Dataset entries
=== Begin Enclosure ===
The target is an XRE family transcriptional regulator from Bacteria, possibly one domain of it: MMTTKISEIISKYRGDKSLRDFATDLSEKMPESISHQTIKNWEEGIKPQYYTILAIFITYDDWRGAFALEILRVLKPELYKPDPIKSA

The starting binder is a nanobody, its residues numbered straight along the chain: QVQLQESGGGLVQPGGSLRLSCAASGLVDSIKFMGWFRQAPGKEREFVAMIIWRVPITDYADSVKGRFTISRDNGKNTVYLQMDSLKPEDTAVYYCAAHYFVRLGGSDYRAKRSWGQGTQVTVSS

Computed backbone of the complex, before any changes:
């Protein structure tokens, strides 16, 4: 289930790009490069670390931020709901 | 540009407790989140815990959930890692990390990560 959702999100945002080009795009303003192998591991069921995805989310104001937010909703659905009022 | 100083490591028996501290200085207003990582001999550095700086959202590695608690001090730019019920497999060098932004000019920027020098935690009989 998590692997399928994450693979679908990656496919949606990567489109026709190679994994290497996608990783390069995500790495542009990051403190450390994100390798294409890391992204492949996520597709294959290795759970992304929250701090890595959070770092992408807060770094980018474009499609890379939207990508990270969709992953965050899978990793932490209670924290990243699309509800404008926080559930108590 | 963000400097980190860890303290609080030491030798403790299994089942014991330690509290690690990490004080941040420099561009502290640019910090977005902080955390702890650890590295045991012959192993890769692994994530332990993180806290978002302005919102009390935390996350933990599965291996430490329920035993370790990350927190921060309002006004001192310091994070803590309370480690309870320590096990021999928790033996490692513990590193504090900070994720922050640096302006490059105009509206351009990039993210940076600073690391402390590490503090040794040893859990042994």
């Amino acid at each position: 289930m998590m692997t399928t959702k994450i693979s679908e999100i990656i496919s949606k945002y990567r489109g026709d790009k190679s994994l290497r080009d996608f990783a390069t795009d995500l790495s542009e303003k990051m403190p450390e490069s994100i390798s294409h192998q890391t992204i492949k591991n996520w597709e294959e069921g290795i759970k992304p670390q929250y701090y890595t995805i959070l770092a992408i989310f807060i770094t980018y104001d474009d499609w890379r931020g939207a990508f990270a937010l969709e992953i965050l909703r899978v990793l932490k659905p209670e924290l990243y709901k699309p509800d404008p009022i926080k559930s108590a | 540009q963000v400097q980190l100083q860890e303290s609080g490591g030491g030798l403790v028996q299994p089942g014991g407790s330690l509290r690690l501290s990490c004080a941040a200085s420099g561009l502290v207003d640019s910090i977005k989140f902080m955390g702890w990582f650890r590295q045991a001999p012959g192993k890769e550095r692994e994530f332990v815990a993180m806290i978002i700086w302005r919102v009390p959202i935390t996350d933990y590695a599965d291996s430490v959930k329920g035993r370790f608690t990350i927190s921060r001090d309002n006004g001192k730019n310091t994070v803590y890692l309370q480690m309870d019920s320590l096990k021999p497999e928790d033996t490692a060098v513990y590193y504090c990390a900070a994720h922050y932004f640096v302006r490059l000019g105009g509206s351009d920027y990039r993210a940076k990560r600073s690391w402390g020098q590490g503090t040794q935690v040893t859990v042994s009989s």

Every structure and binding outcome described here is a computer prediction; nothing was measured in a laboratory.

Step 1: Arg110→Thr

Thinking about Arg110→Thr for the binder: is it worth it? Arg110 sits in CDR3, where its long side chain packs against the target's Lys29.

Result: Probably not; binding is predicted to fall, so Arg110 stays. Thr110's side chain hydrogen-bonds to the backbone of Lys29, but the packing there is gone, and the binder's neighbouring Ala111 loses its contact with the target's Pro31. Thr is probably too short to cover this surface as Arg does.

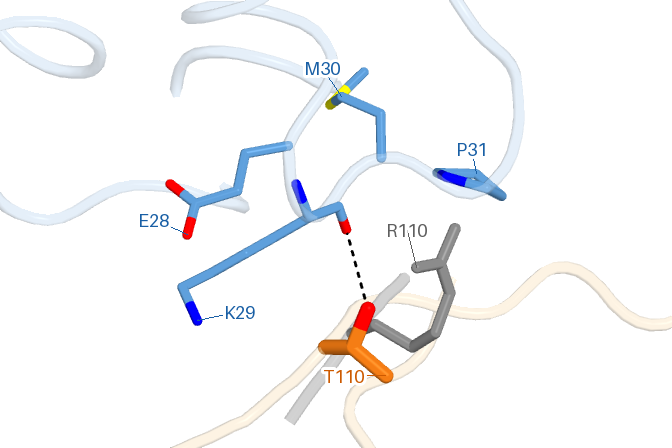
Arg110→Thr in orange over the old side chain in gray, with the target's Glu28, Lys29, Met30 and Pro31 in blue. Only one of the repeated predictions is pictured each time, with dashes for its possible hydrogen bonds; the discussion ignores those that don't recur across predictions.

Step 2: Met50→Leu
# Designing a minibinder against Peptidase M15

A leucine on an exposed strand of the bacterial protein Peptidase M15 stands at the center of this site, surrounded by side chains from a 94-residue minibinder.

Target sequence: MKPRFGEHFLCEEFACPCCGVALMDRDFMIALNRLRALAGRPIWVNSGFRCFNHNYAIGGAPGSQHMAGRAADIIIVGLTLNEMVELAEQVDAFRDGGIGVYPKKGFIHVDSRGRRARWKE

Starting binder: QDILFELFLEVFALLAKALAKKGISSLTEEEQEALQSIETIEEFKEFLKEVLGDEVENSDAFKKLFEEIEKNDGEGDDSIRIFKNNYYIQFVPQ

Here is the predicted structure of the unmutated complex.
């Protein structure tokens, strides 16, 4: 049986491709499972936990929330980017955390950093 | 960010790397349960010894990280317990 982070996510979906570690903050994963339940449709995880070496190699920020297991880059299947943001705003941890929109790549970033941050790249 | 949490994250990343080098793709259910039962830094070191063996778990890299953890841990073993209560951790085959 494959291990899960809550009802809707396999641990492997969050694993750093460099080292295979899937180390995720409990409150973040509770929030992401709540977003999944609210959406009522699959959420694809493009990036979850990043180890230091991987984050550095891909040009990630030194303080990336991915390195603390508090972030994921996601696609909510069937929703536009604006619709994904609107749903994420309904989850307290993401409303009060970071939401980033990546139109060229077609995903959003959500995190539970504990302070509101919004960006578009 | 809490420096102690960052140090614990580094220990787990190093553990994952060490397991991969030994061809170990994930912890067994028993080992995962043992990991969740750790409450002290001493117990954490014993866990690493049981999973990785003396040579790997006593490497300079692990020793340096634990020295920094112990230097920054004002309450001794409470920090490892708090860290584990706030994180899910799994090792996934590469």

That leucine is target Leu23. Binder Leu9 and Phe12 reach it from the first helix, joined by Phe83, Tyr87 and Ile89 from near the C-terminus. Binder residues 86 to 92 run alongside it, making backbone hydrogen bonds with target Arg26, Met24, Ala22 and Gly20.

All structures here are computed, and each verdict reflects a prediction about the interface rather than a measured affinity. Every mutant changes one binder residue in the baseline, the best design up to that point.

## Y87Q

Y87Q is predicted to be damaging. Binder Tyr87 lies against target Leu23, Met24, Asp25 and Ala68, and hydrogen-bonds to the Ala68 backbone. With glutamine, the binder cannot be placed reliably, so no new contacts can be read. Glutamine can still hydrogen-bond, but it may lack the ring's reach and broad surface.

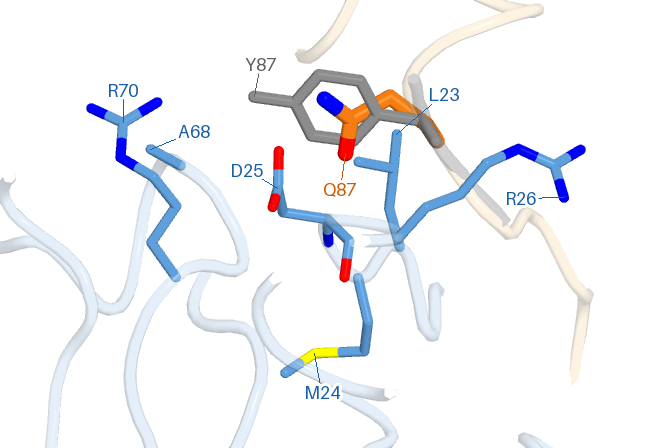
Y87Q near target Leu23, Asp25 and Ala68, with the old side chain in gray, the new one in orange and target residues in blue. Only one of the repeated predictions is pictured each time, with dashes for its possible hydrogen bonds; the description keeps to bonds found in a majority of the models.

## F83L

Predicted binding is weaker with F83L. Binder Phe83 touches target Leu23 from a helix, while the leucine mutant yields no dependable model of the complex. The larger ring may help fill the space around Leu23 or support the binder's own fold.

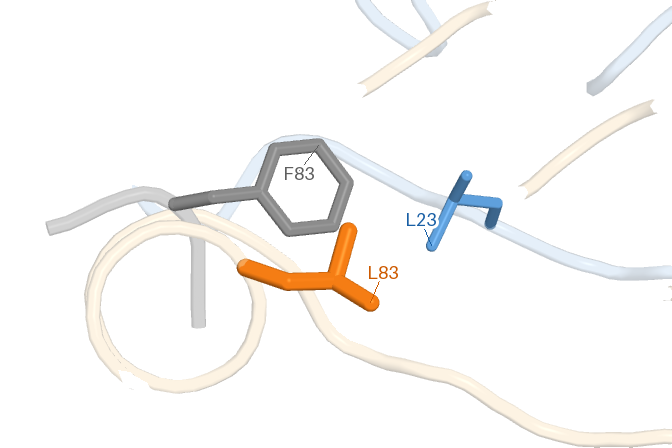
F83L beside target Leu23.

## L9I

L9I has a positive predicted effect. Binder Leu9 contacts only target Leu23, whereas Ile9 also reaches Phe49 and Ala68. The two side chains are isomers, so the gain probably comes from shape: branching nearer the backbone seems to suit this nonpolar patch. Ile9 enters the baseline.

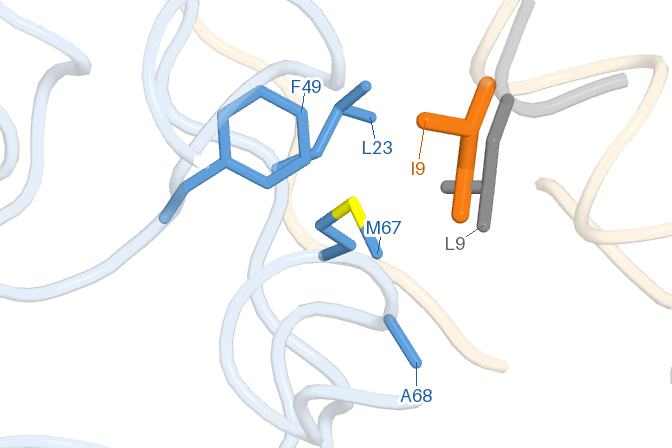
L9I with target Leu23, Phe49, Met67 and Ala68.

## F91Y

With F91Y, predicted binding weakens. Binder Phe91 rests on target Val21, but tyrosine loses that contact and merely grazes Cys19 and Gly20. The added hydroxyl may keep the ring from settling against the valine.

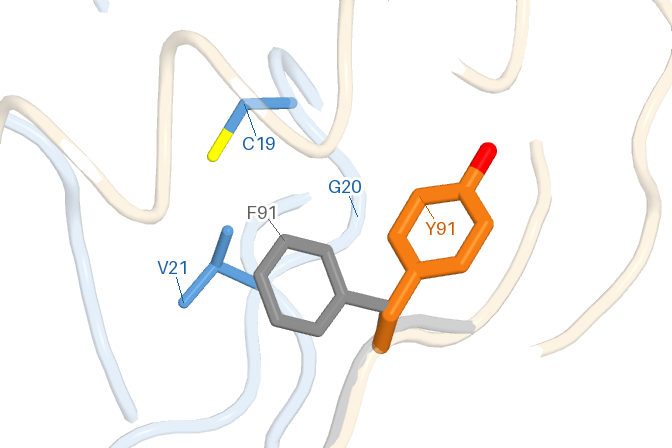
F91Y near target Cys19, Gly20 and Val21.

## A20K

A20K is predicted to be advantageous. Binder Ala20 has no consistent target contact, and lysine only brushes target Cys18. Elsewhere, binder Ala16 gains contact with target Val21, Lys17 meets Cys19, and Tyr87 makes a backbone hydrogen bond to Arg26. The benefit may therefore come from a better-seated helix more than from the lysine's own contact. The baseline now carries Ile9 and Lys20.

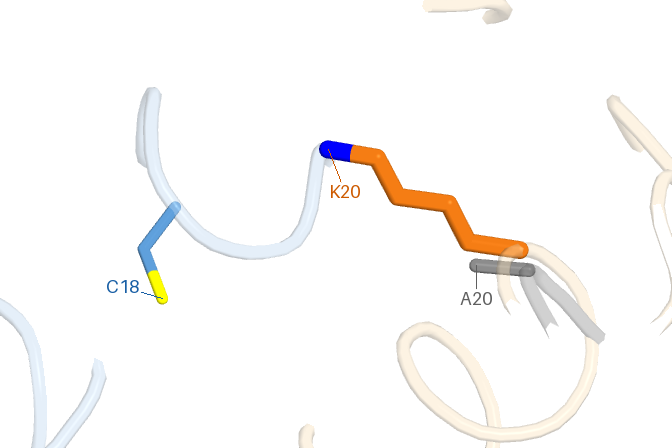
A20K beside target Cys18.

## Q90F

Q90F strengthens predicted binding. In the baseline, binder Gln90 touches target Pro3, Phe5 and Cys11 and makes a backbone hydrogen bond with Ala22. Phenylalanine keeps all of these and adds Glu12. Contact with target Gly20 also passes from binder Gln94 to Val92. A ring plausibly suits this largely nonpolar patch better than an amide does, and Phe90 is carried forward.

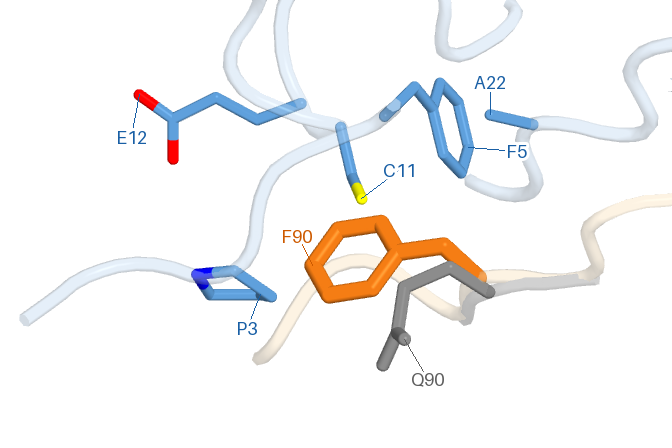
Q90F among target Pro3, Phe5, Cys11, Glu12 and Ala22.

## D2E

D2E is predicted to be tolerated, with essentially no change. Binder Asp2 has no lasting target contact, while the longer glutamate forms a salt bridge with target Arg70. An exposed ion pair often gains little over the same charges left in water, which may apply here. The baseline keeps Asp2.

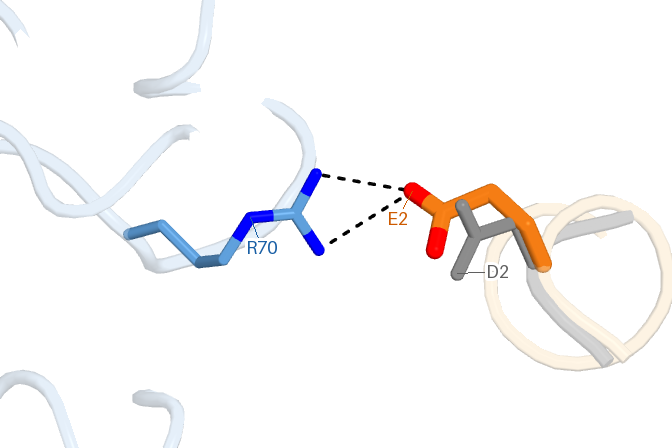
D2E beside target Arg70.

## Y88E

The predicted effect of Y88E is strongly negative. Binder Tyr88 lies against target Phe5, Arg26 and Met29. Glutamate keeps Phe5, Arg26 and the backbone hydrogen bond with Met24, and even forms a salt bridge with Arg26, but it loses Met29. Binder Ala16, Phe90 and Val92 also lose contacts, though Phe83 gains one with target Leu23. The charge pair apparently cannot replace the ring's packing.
=== End Enclosure ===
What you will do: Quote only the stretch of lines that starts the data above and ends with the line containing "Computed backbone of", both included.

Exercise result:
The target is an XRE family transcriptional regulator from Bacteria, possibly one domain of it: MMTTKISEIISKYRGDKSLRDFATDLSEKMPESISHQTIKNWEEGIKPQYYTILAIFITYDDWRGAFALEILRVLKPELYKPDPIKSA

The starting binder is a nanobody, its residues numbered straight along the chain: QVQLQESGGGLVQPGGSLRLSCAASGLVDSIKFMGWFRQAPGKEREFVAMIIWRVPITDYADSVKGRFTISRDNGKNTVYLQMDSLKPEDTAVYYCAAHYFVRLGGSDYRAKRSWGQGTQVTVSS

Computed backbone of the complex, before any changes:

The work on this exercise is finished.